> What to work on:
Copy word for word, please, the lines of the entries below running from the one containing "Researcher: Would L31I" to the one containing "Researcher: How would", both ends included.

Records from a data collection
*** Begin section ***

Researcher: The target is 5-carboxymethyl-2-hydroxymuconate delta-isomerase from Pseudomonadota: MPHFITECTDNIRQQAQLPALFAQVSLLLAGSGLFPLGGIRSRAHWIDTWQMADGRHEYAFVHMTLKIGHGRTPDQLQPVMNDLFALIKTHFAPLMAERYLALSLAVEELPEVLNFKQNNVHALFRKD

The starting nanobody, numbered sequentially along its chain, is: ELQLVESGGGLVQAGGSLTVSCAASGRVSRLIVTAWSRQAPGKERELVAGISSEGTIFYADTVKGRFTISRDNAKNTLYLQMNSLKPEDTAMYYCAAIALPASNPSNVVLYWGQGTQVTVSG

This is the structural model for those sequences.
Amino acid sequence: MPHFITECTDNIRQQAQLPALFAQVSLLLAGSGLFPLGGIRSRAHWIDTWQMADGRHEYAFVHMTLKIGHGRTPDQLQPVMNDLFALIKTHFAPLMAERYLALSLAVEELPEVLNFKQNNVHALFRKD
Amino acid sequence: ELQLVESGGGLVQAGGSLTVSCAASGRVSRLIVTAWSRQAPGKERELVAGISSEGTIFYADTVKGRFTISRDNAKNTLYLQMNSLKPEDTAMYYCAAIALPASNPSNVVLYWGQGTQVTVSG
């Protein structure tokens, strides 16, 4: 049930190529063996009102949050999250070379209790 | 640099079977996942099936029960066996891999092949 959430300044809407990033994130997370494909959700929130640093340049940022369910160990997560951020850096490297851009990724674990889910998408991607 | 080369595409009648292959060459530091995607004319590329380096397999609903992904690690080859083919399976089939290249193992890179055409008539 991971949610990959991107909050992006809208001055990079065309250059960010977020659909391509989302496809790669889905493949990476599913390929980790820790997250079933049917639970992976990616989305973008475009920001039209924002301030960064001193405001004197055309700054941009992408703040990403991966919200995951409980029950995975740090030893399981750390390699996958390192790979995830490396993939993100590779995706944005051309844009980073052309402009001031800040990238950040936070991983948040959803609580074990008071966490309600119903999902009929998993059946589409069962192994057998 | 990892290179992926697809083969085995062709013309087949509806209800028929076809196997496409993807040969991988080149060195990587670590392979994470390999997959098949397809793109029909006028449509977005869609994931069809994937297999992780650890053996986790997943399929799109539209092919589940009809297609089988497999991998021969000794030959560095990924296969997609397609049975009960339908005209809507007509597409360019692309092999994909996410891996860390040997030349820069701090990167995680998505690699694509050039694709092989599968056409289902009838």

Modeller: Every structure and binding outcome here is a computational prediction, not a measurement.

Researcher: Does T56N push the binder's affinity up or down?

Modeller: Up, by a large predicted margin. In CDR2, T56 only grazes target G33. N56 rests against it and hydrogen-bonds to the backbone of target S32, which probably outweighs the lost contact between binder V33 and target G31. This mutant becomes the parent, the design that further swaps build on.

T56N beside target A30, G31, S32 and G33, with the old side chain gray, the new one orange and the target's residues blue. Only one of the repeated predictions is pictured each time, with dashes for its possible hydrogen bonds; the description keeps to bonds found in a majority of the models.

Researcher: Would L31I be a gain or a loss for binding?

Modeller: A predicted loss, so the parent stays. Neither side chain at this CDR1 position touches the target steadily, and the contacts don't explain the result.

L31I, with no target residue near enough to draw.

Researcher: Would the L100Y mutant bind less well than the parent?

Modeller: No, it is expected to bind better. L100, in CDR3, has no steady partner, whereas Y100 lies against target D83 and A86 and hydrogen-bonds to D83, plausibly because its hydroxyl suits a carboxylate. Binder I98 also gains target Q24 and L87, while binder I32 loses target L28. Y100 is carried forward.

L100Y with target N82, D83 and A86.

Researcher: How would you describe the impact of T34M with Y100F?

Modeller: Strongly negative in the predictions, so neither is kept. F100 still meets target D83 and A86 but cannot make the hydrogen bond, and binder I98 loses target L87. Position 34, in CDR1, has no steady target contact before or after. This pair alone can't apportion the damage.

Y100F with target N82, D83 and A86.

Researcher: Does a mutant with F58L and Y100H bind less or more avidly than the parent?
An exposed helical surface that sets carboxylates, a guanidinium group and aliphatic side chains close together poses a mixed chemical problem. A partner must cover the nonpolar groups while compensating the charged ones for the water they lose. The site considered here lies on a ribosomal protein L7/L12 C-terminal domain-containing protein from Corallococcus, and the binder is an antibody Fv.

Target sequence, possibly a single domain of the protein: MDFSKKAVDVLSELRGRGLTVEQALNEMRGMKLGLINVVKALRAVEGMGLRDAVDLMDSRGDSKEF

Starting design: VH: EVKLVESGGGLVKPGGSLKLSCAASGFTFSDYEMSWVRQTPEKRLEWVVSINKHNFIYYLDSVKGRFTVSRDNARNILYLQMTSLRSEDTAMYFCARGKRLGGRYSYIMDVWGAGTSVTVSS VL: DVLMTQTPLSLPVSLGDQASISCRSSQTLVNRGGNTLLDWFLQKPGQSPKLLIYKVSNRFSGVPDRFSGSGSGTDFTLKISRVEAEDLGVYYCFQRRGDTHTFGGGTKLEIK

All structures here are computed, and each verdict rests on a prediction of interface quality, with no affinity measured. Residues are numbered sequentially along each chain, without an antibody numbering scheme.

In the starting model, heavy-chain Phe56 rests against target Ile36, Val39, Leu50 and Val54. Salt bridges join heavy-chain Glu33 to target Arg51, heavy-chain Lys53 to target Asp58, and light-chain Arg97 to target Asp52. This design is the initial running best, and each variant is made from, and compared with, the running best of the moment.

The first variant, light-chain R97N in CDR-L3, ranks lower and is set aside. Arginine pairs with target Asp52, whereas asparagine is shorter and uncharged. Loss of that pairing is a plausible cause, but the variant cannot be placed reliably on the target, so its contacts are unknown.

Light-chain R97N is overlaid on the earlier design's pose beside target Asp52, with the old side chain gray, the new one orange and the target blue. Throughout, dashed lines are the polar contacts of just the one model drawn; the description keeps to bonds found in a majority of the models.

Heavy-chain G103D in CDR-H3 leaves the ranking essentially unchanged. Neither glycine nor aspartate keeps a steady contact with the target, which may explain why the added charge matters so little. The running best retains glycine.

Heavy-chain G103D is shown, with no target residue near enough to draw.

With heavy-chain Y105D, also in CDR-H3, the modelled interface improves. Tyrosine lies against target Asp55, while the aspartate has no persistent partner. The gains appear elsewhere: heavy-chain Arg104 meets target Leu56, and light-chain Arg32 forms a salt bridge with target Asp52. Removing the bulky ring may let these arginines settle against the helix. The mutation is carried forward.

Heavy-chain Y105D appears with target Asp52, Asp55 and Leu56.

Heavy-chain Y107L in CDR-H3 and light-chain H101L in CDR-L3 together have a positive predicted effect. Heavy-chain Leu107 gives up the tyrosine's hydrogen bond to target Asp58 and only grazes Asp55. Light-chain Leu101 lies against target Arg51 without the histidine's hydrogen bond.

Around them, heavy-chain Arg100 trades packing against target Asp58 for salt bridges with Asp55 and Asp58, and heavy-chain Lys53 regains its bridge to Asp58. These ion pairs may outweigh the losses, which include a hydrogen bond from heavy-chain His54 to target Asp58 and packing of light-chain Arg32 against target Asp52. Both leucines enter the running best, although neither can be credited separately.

*** End section ***

> Task response:
Researcher: Would L31I be a gain or a loss for binding?

Modeller: A predicted loss, so the parent stays. Neither side chain at this CDR1 position touches the target steadily, and the contacts don't explain the result.

L31I, with no target residue near enough to draw.

Researcher: Would the L100Y mutant bind less well than the parent?

Modeller: No, it is expected to bind better. L100, in CDR3, has no steady partner, whereas Y100 lies against target D83 and A86 and hydrogen-bonds to D83, plausibly because its hydroxyl suits a carboxylate. Binder I98 also gains target Q24 and L87, while binder I32 loses target L28. Y100 is carried forward.

L100Y with target N82, D83 and A86.

Researcher: How would you describe the impact of T34M with Y100F?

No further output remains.